Grand-Mère dit très vite:
– Je suis tombée en descendant à la cave. Les marches sont moussues, j'ai glissé. Je me suis cogné la tête. Les petits m'ont remontée, ils m'ont soignée. Ils sont restés auprès de moi toute la nuit.
Le policier dit:
– Vous avez une méchante bosse, je vois. Il faut être prudente à votre âge. Bon. Nous allons fouiller la maison. Venez tous les trois. Nous commencerons par la cave.
Grand-Mère ouvre la porte de la cave; nous y descendons. Le policier déplace tout, les sacs, les bidons, les paniers, le tas de pommes de terre.
Grand-Mère nous demande à voix basse:
– Qu'est-ce qu'il cherche?
Nous haussons les épaules.
Après la cave, le policier fouille la cuisine. Puis Grand-Mère doit ouvrir sa chambre. Le policier défait son lit. Il n'y a rien dans le lit, ni dans la paillasse, juste un peu de monnaie sous l'oreiller.

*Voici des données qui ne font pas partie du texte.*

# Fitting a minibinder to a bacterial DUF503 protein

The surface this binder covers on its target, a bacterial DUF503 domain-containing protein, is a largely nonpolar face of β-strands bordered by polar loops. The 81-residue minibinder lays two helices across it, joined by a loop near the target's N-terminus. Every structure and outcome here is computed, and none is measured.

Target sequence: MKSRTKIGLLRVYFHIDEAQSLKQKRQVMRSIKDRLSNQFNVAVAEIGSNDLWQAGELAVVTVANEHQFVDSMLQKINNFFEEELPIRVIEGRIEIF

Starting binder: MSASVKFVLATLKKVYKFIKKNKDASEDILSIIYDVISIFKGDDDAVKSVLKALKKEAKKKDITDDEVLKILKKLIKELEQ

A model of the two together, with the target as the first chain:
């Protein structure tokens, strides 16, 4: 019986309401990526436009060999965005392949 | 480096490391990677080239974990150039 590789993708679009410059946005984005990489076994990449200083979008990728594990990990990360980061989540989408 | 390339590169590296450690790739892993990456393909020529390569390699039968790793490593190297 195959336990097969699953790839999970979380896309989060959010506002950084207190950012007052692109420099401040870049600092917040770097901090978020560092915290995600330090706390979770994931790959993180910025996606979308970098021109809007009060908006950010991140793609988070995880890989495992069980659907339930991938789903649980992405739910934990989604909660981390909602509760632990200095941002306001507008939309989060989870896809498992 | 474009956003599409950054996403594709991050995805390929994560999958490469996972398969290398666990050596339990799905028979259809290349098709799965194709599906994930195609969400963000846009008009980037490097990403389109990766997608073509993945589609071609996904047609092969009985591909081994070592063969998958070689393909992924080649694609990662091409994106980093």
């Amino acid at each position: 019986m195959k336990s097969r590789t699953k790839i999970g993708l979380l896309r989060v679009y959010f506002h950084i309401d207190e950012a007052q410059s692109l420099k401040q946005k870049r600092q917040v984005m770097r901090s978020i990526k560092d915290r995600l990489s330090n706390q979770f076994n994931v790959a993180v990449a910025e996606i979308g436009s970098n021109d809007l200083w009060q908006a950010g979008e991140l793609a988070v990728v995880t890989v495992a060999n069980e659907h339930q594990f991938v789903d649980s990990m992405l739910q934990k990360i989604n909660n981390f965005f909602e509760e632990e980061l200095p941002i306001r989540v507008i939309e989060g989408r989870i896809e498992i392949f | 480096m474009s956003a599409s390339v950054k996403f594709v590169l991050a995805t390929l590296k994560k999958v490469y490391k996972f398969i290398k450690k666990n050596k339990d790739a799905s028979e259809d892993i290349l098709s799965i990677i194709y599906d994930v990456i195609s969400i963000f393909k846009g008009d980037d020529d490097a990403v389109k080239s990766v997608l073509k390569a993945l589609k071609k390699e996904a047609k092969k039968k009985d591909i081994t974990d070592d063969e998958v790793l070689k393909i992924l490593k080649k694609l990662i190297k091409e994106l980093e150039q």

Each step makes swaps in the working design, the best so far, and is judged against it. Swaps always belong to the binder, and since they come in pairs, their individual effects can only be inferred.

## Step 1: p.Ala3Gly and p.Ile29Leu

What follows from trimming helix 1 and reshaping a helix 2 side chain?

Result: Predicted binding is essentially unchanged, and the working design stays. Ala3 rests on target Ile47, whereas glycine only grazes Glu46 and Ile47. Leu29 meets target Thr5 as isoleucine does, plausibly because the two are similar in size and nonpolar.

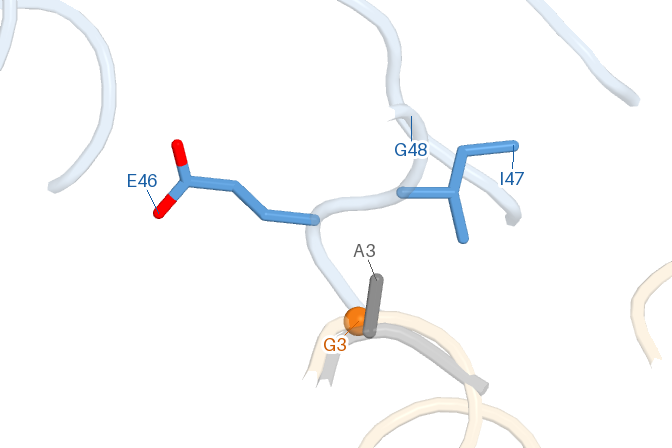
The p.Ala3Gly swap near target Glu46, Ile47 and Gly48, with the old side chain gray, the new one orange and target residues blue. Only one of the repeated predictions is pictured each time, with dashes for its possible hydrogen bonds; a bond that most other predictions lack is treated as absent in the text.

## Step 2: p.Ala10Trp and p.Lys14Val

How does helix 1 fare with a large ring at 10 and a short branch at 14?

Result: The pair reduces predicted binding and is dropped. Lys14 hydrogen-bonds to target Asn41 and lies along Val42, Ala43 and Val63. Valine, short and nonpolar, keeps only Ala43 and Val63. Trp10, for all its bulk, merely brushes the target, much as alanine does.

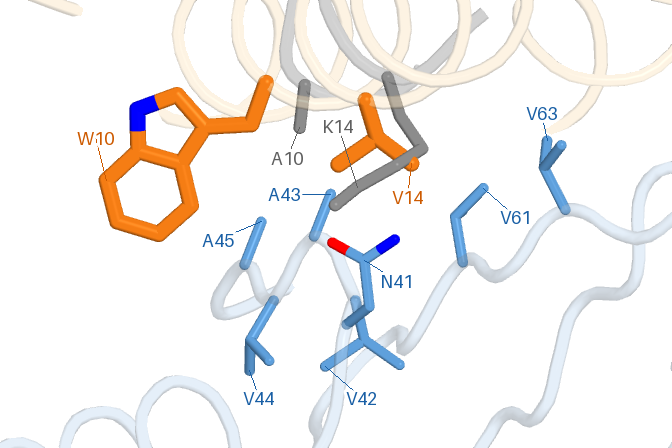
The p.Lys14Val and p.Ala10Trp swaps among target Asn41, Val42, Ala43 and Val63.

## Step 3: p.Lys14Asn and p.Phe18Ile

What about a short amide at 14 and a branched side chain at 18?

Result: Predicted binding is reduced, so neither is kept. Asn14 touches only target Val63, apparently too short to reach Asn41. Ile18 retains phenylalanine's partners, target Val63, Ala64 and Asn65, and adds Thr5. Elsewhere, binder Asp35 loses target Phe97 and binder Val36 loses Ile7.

Devant la porte de la chambre de l'officier, le policier demande:
– C'est quoi, ici?
Grand-Mère dit:
– C'est une chambre que je loue à un officier étranger. Je n'en ai pas la clé.

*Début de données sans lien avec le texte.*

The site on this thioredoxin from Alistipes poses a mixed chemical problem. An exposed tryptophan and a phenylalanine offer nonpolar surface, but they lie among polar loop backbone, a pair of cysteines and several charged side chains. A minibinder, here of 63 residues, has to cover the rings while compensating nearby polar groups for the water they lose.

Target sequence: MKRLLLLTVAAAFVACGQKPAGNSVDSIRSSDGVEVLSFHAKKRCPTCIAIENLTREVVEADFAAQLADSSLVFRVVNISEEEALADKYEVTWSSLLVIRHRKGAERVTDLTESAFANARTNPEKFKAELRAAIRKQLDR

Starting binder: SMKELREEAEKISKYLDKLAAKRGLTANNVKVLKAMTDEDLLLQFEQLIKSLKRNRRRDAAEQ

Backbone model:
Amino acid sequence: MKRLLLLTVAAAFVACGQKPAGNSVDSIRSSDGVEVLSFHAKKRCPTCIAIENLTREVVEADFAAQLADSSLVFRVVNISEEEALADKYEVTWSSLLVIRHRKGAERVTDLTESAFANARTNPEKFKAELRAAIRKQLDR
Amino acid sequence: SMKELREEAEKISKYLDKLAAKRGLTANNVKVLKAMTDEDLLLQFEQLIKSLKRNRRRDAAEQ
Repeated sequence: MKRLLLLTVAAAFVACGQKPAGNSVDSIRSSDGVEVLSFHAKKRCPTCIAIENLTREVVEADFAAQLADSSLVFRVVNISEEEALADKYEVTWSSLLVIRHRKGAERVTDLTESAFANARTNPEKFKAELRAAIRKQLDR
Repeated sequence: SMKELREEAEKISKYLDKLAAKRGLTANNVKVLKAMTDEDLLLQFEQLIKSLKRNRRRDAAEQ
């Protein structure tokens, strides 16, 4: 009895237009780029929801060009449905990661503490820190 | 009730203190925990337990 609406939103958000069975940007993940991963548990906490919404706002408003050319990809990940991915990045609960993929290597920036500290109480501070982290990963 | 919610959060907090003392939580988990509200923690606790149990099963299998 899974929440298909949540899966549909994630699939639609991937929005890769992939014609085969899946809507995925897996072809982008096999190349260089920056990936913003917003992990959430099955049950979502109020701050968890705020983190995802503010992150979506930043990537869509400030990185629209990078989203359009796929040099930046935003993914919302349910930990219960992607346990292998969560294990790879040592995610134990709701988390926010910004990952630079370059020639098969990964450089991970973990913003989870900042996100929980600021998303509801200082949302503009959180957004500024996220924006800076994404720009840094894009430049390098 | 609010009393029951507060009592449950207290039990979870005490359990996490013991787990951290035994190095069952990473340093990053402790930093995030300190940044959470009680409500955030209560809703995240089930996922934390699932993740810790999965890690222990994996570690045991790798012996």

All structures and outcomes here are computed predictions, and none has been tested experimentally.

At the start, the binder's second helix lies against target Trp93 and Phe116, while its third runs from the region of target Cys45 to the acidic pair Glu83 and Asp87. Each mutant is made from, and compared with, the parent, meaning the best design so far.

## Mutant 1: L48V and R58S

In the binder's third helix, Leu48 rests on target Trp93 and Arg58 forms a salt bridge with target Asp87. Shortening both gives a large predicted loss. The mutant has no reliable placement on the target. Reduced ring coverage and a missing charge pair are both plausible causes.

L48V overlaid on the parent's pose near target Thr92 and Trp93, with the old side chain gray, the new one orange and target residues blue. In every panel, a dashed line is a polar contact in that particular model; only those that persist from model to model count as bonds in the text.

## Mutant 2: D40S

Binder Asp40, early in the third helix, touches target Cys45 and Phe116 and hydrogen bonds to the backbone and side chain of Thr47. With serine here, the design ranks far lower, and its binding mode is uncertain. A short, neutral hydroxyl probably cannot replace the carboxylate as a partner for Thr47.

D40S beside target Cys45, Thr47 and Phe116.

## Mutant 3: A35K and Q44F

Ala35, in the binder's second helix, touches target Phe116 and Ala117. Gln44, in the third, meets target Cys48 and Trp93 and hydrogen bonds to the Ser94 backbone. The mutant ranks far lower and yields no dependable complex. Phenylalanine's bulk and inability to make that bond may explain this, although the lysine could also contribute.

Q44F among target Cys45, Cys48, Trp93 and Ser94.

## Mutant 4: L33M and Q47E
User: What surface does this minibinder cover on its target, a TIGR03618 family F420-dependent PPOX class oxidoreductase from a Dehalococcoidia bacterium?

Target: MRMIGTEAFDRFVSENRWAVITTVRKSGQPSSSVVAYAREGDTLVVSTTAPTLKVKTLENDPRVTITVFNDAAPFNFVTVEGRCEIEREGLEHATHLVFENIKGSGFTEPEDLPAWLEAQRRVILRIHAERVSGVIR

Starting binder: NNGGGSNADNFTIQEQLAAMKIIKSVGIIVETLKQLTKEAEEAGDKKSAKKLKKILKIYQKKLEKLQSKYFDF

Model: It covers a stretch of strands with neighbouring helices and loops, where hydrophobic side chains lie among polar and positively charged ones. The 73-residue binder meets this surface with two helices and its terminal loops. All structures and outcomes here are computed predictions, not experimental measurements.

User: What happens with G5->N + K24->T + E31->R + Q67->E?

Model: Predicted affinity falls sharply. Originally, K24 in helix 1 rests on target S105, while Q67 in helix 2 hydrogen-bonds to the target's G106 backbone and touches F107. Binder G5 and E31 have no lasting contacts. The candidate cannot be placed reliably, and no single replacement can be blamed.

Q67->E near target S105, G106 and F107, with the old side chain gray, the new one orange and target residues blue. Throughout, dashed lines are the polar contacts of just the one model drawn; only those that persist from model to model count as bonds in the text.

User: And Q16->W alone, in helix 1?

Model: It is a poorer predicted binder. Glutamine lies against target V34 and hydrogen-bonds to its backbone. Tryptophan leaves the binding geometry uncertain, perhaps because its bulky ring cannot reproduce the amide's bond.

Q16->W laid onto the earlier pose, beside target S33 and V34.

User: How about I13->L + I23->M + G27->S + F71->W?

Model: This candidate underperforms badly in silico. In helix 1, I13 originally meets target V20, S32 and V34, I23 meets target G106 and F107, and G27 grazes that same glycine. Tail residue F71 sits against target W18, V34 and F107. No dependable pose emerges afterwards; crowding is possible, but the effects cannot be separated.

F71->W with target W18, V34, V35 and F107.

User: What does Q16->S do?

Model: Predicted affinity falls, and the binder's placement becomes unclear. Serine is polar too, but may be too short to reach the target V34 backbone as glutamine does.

Le policier regarde la porte du galetas:
– Vous n'avez pas une échelle?
Grand-Mère dit:
– Elle est cassée.
– Comment y montez-vous?
– Je n'y monte pas. Seuls les petits y montent. Le policier dit:
– Alors, allons-y, les petits.
Nous grimpons dans le galetas à l'aide de la corde. Le policier ouvre le coffre où nous rangeons les objets nécessaires à nos études: Bible, dictionnaire, papier, crayons et le Grand Cahier où tout est écrit. Mais le policier n'est pas venu pour lire. Il inspecte encore le tas de vieux habits et de couvertures et nous redescendons. Une fois en bas, le policier regarde autour de lui et dit:
– Je ne peux évidemment pas retourner tout le jardin. Bon. Venez avec moi.
Il nous conduit dans la forêt, au bord du grand trou où nous avions trouvé un cadavre. Le cadavre n'est plus là. Le policier demande:
– Vous êtes déjà venus jusqu'ici?
– Non. Jamais. Nous aurions peur d'aller si loin.

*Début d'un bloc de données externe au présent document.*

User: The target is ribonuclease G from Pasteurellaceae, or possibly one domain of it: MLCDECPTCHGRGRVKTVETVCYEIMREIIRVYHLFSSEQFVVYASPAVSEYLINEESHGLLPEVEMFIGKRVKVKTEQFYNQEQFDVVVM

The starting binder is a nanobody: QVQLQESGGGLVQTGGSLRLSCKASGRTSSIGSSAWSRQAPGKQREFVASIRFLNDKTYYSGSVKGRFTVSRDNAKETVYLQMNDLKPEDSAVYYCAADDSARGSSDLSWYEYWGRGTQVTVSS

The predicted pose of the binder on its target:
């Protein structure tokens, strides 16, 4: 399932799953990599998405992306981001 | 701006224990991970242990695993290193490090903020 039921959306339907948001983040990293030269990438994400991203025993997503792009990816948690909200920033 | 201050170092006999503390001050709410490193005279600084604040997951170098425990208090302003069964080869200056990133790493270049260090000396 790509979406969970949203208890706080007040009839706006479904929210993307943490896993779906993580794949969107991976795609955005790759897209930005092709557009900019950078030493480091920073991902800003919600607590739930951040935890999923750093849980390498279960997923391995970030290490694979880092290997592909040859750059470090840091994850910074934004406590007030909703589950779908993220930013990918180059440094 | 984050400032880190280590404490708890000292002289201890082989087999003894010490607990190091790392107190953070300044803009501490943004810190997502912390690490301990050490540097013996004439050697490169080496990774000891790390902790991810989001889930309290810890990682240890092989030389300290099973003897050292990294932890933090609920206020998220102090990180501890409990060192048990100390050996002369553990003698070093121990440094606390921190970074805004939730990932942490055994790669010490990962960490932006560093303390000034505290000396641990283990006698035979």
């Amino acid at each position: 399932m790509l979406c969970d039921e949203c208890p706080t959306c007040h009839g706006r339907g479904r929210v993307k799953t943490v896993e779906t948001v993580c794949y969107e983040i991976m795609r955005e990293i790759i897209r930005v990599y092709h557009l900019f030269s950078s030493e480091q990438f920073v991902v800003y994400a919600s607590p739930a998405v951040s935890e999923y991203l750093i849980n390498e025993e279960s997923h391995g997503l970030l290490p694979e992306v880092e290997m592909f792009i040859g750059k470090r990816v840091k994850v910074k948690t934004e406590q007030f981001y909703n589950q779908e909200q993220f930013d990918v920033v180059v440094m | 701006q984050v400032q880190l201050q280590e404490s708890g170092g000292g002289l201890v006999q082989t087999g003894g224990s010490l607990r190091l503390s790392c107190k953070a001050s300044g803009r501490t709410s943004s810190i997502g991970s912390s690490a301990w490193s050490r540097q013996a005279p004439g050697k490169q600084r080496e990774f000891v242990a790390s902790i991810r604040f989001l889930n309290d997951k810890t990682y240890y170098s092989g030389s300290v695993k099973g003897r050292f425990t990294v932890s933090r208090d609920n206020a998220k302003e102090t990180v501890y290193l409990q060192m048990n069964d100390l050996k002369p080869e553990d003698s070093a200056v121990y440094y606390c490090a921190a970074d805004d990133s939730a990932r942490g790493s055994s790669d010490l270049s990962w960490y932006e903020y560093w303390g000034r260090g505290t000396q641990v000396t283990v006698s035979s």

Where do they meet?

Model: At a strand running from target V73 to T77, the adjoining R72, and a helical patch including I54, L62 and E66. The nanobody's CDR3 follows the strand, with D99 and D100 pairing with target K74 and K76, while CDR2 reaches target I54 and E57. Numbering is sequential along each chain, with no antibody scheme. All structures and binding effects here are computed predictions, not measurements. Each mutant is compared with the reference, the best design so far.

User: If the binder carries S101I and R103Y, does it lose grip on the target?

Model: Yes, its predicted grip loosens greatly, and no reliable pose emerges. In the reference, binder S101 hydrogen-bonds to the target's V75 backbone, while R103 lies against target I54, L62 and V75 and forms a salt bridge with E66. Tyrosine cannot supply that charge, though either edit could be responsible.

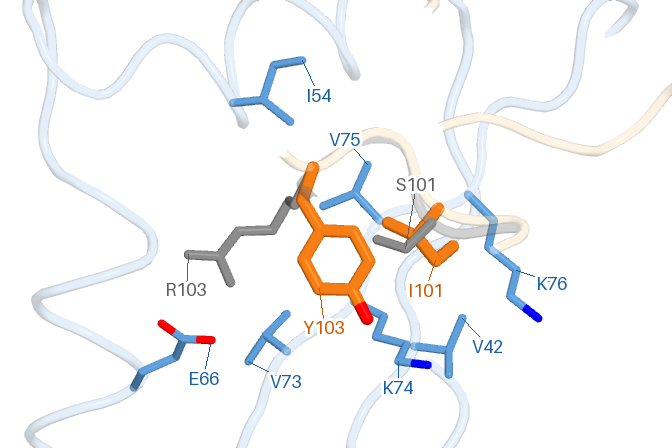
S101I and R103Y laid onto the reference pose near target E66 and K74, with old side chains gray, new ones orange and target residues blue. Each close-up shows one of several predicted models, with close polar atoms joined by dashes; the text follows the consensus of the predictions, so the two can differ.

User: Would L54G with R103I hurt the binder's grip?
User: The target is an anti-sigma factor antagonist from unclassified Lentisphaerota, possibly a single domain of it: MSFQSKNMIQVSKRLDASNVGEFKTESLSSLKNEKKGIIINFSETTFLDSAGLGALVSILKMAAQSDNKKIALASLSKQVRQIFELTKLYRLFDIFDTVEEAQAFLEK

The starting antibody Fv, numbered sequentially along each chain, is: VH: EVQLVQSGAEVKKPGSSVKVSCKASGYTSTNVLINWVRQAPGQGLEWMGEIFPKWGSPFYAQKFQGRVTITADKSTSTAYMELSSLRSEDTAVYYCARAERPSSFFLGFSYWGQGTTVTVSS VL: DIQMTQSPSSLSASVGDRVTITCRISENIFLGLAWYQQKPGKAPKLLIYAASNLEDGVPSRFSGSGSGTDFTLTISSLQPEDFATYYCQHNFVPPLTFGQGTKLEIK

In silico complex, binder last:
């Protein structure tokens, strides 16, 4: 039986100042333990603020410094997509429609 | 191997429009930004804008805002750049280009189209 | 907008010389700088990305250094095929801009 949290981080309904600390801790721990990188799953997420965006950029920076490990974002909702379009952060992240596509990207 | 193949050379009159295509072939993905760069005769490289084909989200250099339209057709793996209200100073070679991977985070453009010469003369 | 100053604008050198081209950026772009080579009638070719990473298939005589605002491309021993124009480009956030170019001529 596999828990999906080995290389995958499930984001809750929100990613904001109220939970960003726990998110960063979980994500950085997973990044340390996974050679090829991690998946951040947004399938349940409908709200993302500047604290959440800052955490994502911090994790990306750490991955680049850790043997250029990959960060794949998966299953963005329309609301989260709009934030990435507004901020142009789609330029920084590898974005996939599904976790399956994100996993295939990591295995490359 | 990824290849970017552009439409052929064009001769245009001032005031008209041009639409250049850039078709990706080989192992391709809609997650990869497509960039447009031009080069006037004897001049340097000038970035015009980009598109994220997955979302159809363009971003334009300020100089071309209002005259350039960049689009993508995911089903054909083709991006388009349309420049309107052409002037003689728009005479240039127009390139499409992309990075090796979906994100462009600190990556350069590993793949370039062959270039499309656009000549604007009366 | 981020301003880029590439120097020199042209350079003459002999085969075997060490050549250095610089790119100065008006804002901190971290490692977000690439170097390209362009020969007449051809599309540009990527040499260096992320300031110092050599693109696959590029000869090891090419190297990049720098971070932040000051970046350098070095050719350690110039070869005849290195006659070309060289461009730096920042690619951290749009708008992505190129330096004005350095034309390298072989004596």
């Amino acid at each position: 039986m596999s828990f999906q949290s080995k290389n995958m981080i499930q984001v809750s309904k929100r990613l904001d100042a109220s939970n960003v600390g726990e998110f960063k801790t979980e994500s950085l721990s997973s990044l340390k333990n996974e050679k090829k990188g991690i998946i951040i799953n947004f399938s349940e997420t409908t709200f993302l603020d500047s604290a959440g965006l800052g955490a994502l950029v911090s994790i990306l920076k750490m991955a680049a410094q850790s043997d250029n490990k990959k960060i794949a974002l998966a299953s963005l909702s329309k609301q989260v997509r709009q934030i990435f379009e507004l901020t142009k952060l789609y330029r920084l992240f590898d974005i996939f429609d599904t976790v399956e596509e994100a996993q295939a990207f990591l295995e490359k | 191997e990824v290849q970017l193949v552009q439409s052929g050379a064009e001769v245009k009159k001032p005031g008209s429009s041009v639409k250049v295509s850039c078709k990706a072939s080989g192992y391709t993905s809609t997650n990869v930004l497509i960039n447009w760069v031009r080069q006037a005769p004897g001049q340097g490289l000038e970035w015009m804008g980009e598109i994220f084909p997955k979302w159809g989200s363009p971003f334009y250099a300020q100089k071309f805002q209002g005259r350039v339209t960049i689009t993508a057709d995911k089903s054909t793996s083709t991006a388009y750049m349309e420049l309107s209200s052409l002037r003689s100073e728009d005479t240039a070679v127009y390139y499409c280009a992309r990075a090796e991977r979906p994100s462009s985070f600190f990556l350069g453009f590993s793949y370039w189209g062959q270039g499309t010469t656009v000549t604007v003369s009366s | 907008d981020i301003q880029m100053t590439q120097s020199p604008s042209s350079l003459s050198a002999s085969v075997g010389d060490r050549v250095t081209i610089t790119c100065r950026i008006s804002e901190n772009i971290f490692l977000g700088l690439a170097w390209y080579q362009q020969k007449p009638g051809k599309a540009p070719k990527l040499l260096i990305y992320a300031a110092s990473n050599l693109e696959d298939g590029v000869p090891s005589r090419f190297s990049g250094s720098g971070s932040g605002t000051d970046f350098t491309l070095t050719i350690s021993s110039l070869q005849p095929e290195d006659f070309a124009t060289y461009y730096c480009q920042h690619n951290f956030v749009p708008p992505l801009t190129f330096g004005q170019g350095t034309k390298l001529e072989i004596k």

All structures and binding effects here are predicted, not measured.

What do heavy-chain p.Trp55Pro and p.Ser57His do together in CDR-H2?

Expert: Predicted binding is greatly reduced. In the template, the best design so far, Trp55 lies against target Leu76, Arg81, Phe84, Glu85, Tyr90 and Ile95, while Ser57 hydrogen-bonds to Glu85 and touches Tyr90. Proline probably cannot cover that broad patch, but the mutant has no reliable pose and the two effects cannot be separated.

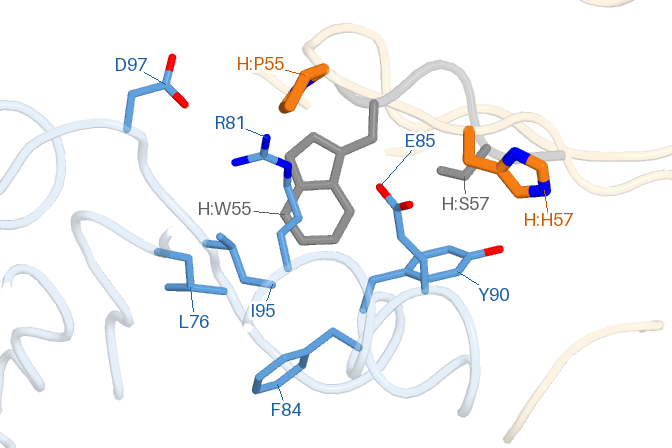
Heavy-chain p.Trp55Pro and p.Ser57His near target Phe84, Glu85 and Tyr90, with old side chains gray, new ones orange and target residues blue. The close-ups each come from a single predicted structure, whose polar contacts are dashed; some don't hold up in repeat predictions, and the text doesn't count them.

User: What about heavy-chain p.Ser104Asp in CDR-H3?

– Vous n'avez jamais vu ce trou, ni un soldat mort?
– Non, jamais.
– Quand on a trouvé ce soldat mort, il lui manquait son fusil, ses cartouches, ses grenades.
Nous disons:
– Il devait être bien distrait et négligent, ce soldat, pour avoir perdu tous ces objets indispensables à un militaire.
Le policier dit:
– Il ne les a pas perdus. Ils lui ont été volés après sa mort. Vous qui venez souvent dans la forêt, vous n'auriez pas une idée sur la question?
– Non. Aucune idée.
– Pourtant, quelqu'un a bien dû prendre ce fusil, ces cartouches, ces grenades.
Nous disons:
– Qui oserait toucher à des objets aussi dangereux?